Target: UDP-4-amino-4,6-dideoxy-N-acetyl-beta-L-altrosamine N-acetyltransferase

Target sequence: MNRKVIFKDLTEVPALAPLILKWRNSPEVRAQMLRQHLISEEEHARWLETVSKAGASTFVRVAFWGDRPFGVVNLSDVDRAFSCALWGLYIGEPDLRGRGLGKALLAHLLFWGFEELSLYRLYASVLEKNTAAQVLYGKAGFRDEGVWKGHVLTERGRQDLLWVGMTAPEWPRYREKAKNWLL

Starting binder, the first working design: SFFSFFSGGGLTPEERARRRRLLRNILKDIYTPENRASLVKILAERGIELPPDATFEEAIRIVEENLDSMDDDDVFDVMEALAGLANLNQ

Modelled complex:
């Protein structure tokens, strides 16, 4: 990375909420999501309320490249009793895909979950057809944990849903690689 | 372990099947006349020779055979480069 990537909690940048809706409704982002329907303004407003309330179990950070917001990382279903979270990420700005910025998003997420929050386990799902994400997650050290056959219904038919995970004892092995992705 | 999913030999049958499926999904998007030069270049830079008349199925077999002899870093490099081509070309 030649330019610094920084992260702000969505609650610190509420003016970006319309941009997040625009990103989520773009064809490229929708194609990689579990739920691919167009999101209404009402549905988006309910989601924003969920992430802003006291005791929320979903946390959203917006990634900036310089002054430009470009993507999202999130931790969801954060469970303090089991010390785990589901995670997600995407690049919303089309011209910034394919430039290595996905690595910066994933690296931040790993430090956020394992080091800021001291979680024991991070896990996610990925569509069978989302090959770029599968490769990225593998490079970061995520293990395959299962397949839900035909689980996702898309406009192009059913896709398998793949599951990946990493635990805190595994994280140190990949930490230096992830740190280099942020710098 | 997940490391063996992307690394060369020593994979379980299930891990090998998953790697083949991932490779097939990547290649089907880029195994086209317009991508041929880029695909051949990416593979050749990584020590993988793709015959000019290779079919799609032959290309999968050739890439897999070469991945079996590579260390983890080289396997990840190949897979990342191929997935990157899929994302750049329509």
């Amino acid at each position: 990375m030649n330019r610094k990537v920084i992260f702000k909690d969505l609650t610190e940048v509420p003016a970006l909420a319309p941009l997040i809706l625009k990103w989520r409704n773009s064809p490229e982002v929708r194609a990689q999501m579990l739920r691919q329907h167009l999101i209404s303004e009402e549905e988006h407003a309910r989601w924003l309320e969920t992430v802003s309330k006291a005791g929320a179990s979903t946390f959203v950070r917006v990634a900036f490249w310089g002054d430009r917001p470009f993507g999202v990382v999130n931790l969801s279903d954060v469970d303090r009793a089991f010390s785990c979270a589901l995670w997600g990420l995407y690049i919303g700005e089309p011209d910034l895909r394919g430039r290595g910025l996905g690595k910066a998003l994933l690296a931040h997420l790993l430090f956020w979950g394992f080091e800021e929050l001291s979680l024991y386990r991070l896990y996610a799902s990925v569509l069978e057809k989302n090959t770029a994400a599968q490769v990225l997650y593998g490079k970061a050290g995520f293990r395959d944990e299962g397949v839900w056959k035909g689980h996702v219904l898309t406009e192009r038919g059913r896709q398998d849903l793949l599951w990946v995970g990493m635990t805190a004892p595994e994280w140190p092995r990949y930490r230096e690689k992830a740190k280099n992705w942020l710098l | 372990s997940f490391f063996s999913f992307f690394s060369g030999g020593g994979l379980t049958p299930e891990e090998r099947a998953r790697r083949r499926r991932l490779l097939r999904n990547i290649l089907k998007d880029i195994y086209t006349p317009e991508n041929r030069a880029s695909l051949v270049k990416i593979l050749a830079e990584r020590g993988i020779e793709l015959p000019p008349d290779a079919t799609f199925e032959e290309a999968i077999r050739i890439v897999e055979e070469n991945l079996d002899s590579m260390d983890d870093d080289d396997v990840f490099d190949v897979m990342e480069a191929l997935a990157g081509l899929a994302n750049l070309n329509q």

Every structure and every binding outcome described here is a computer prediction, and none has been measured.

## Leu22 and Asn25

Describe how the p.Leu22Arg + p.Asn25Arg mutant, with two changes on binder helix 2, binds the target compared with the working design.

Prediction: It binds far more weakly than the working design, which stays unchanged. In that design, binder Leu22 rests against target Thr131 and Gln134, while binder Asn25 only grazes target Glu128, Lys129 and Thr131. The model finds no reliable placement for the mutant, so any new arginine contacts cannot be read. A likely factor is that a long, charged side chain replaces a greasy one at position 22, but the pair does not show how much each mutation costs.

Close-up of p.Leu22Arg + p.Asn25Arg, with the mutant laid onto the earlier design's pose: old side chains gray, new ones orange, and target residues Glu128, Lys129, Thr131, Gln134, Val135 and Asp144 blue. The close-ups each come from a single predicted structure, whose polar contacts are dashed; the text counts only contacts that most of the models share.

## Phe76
____
__Task statement__. Whenever the string "with" turns up in a line above, copy that line out.

__Final answer__.
Describe how the p.Leu22Arg + p.Asn25Arg mutant, with two changes on binder helix 2, binds the target compared with the working design.
Close-up of p.Leu22Arg + p.Asn25Arg, with the mutant laid onto the earlier design's pose: old side chains gray, new ones orange, and target residues Glu128, Lys129, Thr131, Gln134, Val135 and Asp144 blue. The close-ups each come from a single predicted structure, whose polar contacts are dashed; the text counts only contacts that most of the models share.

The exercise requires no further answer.